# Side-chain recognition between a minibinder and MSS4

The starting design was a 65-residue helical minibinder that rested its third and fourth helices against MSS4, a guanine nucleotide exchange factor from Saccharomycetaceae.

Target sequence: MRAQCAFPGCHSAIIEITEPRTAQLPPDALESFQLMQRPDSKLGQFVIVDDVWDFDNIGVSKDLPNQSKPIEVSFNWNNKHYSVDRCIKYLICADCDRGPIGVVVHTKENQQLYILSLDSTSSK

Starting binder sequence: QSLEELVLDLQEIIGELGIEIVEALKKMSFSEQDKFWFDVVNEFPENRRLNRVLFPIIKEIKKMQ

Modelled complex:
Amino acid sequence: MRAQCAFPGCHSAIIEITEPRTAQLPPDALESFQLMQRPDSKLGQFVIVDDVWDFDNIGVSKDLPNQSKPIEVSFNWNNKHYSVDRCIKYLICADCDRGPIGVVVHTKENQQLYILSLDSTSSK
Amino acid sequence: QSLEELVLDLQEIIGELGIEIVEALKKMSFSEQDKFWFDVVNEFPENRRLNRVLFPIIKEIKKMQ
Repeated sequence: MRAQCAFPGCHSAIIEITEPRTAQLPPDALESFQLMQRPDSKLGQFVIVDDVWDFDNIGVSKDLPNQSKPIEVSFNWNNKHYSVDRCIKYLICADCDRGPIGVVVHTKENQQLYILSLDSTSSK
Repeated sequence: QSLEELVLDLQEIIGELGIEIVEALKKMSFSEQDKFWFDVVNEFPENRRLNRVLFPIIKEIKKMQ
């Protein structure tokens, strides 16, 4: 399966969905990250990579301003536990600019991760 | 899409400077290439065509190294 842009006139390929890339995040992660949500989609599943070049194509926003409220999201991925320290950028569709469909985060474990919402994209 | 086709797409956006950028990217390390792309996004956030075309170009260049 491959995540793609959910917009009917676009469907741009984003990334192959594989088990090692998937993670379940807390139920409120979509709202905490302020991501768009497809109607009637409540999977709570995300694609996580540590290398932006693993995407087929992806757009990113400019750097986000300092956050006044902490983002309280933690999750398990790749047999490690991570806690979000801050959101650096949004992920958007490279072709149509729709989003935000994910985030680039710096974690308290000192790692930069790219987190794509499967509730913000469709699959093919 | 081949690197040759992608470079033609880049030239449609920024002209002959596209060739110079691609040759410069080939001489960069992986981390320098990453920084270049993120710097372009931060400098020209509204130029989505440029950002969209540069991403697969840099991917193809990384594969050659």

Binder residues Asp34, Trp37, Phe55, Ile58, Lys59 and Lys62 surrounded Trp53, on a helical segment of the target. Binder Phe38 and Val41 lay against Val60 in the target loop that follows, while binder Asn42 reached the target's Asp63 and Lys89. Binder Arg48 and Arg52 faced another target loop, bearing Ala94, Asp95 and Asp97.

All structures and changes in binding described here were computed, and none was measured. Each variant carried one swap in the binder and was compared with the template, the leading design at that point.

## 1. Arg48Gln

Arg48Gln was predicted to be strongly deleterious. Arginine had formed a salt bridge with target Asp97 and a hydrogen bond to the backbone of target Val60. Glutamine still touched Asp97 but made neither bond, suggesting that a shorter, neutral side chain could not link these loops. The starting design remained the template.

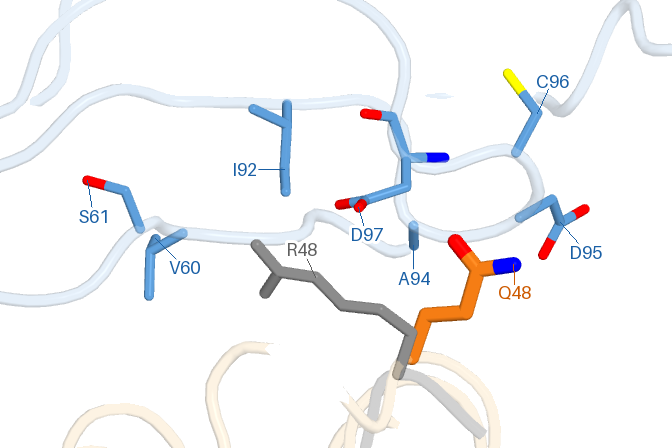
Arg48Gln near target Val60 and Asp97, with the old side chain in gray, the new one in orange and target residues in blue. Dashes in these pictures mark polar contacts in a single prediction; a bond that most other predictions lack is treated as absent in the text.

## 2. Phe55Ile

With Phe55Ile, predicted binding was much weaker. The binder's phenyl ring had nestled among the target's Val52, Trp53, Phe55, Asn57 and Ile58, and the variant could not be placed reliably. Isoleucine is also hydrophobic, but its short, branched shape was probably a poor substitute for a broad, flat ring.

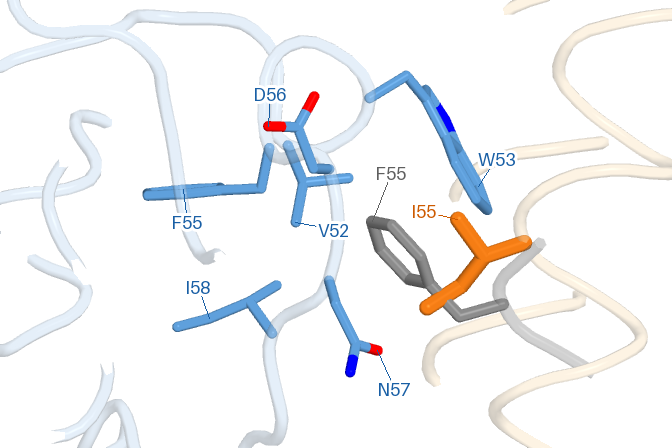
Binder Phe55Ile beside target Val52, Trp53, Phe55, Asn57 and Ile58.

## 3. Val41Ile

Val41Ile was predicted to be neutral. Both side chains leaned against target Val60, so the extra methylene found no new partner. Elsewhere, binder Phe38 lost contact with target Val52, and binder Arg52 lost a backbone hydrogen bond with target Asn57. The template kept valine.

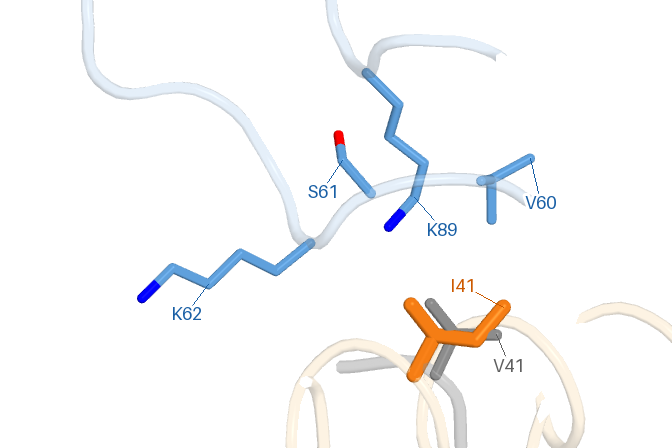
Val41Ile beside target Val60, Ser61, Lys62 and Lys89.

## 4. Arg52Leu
■ ■ ■ ■ ■
● Work request
Set down, word for word, only the lines running from the line with "## 3. Val41Ile" through the final line of the entries above, omitting all pictures.

● Exercise output
## 3. Val41Ile

Val41Ile was predicted to be neutral. Both side chains leaned against target Val60, so the extra methylene found no new partner. Elsewhere, binder Phe38 lost contact with target Val52, and binder Arg52 lost a backbone hydrogen bond with target Asn57. The template kept valine.

Val41Ile beside target Val60, Ser61, Lys62 and Lys89.

## 4. Arg52Leu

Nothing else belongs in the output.